How Leaders Build a Resilient Growth Roadmap
One of the most important questions a leader can ask — and one of the most often deferred — is this: where does our value actually come from?
Not the product. Not the service. The underlying drivers of why customers choose you, why employees stay, why suppliers partner with you.
In stable times, organizations can operate without a precise answer. In volatile times, the absence of that answer becomes a liability.
What value really means
Value is not simply what you charge for. From a customer's perspective, John L. Mariotti defines it as "the sum of all the parts of a decision to purchase one product or service over another." That includes quality, service experience, total cost, speed of delivery, and the degree to which what you offer genuinely surprises and delights.
From an organizational perspective, value is driven by five internal factors:
- Structure: how you are organized to deliver
- Process: how money, product, and information flow through the business
- Relationships: how well you manage supplier and customer expectations
- Culture: the level of genuine engagement within your organization
- Purpose: why you exist beyond commercial objectives
Most strategic plans touch some of these factors. Very few address all of them in an integrated way — and fewer still do so with a clear understanding of how disruption could affect each one.
The roadmap question
Disruption doesn't just threaten operations. It threatens the assumptions on which your strategy is built.
The organizations that navigated disruption best were those that had done two things before the crisis arrived: they had a clear roadmap — not just a plan — and they had regularly tested the assumptions underneath it.
A roadmap is different from a plan. A plan describes what you will do. A roadmap describes why — the value you're pursuing, the customers you're serving, the market position you're building toward. When circumstances change, a plan becomes obsolete. A roadmap can be adapted.
Getting alignment — particularly when it's hard
One of the underappreciated challenges of strategic execution is alignment — not just among senior leaders, but down to the front line. Research consistently shows that fewer than 10% of employees can clearly articulate their company's strategy (Harvard Business Review, Kaplan & Norton, 2005). That gap between strategy and understanding is where execution fails.
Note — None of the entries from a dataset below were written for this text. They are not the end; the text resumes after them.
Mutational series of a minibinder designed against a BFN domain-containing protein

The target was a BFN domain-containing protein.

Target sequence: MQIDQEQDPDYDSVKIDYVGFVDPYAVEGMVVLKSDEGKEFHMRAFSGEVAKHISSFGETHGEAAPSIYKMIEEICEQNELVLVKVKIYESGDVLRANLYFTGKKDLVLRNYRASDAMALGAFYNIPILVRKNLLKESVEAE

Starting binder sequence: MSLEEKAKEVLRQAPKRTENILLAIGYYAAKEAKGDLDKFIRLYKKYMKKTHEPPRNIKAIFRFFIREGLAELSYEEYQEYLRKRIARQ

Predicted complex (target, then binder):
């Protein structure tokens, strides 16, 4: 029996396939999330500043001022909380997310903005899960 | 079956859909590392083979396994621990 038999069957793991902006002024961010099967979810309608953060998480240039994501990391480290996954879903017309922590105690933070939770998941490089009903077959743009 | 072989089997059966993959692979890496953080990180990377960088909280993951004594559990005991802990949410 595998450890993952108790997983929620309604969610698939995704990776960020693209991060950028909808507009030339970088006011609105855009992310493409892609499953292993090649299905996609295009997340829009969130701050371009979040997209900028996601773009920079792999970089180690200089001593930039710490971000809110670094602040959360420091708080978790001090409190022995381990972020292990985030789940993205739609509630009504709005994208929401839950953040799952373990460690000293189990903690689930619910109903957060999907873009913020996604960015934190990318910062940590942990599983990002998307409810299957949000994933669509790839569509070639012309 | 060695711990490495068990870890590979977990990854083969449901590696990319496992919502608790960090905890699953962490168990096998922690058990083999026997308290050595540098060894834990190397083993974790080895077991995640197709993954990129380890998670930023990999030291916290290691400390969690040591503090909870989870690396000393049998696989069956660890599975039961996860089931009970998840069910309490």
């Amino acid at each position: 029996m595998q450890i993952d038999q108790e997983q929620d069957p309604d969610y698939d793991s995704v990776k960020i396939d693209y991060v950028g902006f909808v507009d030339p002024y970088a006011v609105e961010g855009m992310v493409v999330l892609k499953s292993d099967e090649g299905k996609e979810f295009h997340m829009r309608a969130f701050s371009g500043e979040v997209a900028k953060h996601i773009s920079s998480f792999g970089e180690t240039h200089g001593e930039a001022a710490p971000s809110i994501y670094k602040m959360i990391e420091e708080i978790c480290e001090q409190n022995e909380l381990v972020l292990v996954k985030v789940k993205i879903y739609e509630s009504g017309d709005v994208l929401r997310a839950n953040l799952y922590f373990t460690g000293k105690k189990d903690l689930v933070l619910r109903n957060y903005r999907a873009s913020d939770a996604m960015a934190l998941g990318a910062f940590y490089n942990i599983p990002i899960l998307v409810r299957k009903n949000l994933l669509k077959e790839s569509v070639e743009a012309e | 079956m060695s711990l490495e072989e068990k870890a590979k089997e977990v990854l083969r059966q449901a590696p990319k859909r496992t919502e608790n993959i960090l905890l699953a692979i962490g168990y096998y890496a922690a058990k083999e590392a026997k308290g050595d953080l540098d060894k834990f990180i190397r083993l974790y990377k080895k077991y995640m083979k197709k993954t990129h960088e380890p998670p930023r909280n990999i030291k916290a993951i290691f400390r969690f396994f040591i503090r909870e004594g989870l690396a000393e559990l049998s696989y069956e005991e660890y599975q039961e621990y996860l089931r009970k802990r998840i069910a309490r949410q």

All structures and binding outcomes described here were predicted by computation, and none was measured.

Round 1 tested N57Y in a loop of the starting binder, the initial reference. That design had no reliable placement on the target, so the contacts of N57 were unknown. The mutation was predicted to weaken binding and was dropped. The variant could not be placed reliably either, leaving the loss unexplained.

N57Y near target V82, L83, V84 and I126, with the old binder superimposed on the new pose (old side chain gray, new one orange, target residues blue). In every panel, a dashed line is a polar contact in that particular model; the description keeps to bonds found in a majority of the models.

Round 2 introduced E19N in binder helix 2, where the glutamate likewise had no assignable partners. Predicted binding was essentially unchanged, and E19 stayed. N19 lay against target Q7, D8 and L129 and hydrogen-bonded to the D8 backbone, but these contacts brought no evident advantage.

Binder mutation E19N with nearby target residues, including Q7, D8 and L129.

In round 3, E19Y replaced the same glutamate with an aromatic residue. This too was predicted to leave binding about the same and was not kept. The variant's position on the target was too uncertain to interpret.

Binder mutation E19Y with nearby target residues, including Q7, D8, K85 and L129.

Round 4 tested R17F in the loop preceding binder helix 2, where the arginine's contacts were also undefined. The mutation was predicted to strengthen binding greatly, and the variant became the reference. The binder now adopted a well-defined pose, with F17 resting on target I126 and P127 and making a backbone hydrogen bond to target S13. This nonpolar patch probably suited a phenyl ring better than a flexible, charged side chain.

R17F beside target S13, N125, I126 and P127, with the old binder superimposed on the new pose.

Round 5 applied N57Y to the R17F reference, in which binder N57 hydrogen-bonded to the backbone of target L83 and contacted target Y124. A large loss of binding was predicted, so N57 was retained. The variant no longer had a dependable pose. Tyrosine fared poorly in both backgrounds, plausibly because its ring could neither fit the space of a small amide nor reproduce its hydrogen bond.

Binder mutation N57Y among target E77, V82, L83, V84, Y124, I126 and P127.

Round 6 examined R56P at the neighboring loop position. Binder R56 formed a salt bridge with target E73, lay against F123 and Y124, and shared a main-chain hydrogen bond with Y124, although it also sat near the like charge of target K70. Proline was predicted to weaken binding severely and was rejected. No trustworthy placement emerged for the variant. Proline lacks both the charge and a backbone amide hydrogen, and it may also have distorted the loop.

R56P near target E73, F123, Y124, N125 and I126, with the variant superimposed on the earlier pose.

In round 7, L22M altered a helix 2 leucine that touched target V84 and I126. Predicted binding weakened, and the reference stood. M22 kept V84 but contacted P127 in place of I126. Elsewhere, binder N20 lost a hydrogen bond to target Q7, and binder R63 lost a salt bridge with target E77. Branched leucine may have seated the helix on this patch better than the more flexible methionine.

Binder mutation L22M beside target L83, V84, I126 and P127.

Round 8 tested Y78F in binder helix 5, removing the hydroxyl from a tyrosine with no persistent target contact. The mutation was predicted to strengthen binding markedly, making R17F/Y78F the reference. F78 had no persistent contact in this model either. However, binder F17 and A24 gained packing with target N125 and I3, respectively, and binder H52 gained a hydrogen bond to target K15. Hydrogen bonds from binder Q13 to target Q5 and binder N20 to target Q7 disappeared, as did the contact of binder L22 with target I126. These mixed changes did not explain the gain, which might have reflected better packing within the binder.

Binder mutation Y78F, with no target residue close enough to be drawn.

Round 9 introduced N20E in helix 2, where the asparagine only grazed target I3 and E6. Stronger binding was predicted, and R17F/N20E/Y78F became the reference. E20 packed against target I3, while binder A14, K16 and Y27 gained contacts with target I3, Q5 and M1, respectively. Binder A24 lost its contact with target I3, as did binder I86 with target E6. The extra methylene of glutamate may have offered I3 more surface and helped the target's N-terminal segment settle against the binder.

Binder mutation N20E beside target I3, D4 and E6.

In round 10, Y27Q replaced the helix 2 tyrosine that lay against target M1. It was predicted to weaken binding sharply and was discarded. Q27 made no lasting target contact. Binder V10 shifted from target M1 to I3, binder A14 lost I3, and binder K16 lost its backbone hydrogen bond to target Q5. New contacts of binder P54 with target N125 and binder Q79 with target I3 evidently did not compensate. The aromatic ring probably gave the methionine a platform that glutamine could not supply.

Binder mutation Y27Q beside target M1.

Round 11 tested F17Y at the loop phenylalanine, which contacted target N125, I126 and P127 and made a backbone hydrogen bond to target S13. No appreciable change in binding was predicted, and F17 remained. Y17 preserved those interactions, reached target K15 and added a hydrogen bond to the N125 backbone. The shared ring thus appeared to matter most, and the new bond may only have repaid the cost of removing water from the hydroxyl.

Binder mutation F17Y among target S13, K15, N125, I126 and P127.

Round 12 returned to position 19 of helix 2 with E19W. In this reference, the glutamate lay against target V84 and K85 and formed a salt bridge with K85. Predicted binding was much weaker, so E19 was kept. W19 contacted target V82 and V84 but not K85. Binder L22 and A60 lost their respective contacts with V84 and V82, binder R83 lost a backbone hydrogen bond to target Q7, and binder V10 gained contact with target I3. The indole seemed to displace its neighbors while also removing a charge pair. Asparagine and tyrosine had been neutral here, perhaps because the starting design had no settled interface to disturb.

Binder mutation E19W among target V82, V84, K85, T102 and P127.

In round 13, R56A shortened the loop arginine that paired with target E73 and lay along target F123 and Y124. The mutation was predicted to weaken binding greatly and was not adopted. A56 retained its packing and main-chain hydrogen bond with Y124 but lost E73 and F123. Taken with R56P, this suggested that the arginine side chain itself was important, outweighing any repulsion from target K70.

The move to remote and hybrid work has made this harder. Casual alignment — the kind that happens in corridors, over lunch, in informal conversations — doesn't transfer easily to scheduled calls. Building alignment now requires intentional effort: clear communication of purpose, regular check-ins on direction, and leadership visible enough that people know where they're headed.
Three questions to pressure-test your roadmap
- If your three best customers changed their behaviour significantly — not slightly, but fundamentally — would your current strategy still hold?
- Do the leaders two levels below you understand not just what they're doing, but why?
- When was the last time you tested the assumptions in your five-year plan against scenarios that seemed unlikely?
Key fact: A 2021 Gartner survey found that 80% of supply chain leaders planned to invest in resilience over the next two years — but only 21% had a clear definition of what resilience meant for their organization (Gartner, "Supply Chain Brief: COVID-19 Insights," 2021).